Work task:
Transcribe the entries below word for word, beginning at the line with "With p.Arg30Gly +" and stopping after the line with "The p.Arg100Pro mutation, laid"; drop all pictures.
====== Extracted data
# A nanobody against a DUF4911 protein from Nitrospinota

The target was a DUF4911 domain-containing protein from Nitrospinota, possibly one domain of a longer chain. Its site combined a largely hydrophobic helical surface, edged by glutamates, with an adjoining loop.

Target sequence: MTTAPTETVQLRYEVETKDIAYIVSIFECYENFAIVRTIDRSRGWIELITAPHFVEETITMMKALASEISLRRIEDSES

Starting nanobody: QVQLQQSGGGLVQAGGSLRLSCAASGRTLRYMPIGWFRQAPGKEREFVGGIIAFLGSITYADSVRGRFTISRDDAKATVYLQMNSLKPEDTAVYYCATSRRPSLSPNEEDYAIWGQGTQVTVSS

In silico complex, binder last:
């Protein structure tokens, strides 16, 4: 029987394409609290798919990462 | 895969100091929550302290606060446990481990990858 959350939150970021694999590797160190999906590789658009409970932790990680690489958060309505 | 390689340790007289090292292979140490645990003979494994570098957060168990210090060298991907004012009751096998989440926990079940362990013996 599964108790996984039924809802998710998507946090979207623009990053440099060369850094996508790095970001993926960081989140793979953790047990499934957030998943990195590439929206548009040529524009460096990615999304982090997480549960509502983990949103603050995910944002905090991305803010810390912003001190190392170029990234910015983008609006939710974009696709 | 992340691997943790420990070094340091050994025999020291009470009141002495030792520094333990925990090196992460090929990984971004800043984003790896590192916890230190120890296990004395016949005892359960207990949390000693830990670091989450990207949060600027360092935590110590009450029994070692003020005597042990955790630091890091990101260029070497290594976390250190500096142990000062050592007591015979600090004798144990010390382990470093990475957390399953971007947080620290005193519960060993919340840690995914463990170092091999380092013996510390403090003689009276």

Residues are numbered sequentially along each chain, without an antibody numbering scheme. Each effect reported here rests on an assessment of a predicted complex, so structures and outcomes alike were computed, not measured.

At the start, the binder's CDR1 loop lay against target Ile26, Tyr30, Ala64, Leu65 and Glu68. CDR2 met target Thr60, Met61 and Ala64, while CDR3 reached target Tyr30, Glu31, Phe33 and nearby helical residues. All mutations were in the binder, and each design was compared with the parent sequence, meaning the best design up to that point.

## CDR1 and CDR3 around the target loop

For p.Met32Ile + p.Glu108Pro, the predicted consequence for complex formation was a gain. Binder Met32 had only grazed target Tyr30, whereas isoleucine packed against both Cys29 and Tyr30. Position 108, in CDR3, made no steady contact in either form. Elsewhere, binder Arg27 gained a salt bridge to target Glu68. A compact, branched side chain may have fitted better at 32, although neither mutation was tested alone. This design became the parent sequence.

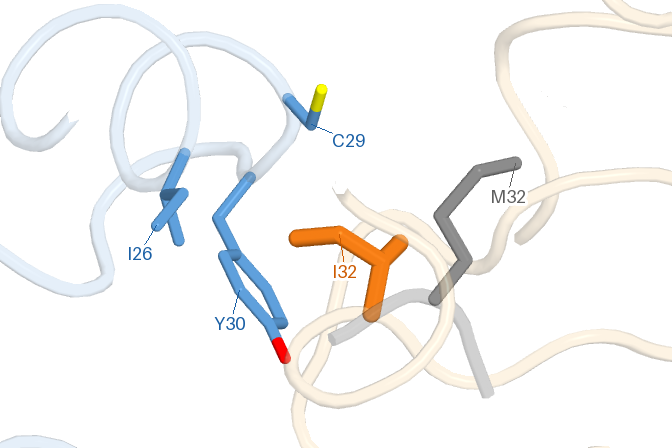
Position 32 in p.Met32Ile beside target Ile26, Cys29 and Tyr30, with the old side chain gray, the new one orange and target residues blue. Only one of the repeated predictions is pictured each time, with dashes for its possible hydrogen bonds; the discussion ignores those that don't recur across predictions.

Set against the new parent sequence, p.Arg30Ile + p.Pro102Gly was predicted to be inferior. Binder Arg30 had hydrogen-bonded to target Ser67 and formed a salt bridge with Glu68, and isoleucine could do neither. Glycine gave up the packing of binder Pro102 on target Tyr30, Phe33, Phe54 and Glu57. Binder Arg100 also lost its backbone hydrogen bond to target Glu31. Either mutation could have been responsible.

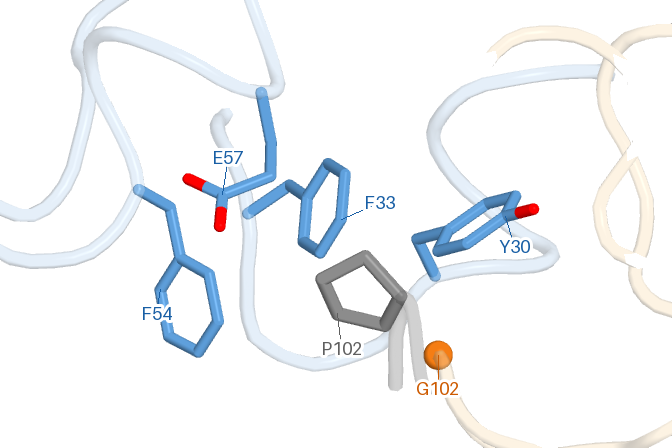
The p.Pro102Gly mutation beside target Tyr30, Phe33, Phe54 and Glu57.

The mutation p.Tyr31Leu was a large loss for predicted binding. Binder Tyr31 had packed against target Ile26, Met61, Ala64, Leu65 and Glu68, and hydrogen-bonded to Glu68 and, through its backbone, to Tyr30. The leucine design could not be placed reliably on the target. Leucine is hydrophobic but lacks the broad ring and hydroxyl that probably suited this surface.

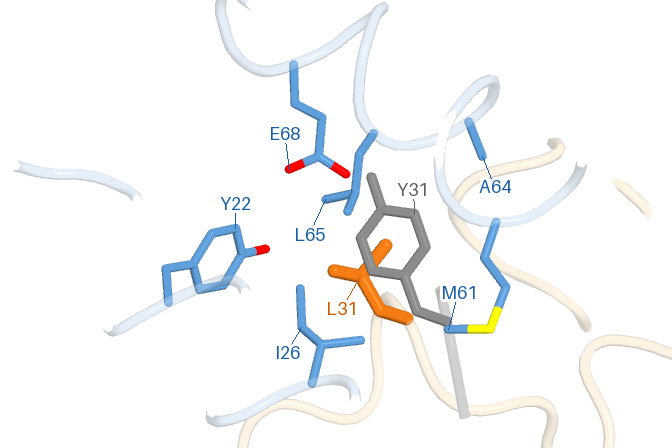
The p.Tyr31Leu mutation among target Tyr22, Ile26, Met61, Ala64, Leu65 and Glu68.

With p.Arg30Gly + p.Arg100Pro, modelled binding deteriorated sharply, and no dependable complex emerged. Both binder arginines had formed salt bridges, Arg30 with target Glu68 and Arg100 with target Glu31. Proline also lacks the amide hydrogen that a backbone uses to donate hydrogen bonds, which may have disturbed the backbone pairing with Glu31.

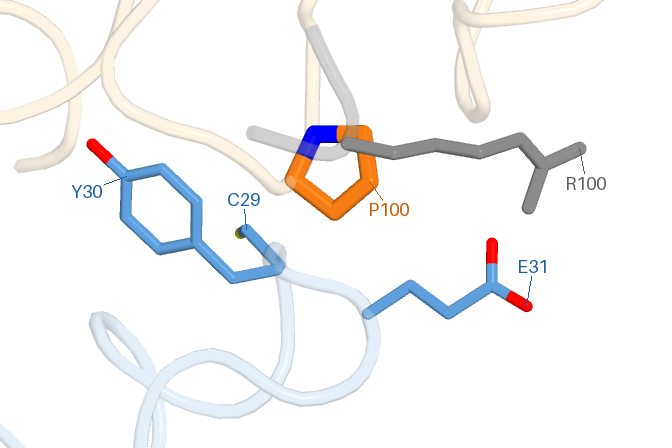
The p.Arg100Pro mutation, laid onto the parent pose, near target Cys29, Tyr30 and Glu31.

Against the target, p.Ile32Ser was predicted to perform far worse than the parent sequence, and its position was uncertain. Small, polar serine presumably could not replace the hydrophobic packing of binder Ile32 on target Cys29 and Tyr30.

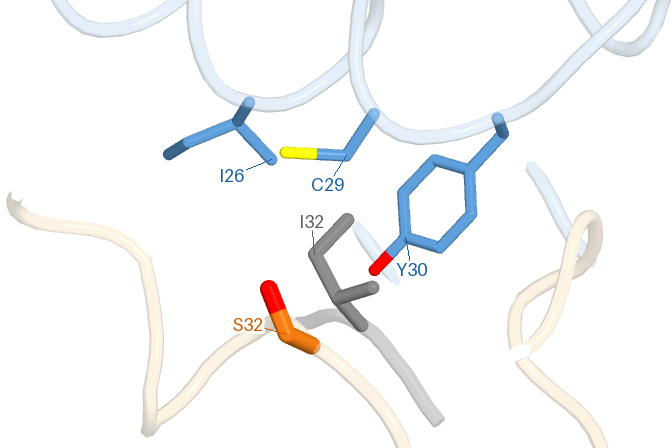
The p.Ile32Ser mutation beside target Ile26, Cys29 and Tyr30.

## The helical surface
============
Answer box:
With p.Arg30Gly + p.Arg100Pro, modelled binding deteriorated sharply, and no dependable complex emerged. Both binder arginines had formed salt bridges, Arg30 with target Glu68 and Arg100 with target Glu31. Proline also lacks the amide hydrogen that a backbone uses to donate hydrogen bonds, which may have disturbed the backbone pairing with Glu31.

The p.Arg100Pro mutation, laid onto the parent pose, near target Cys29, Tyr30 and Glu31.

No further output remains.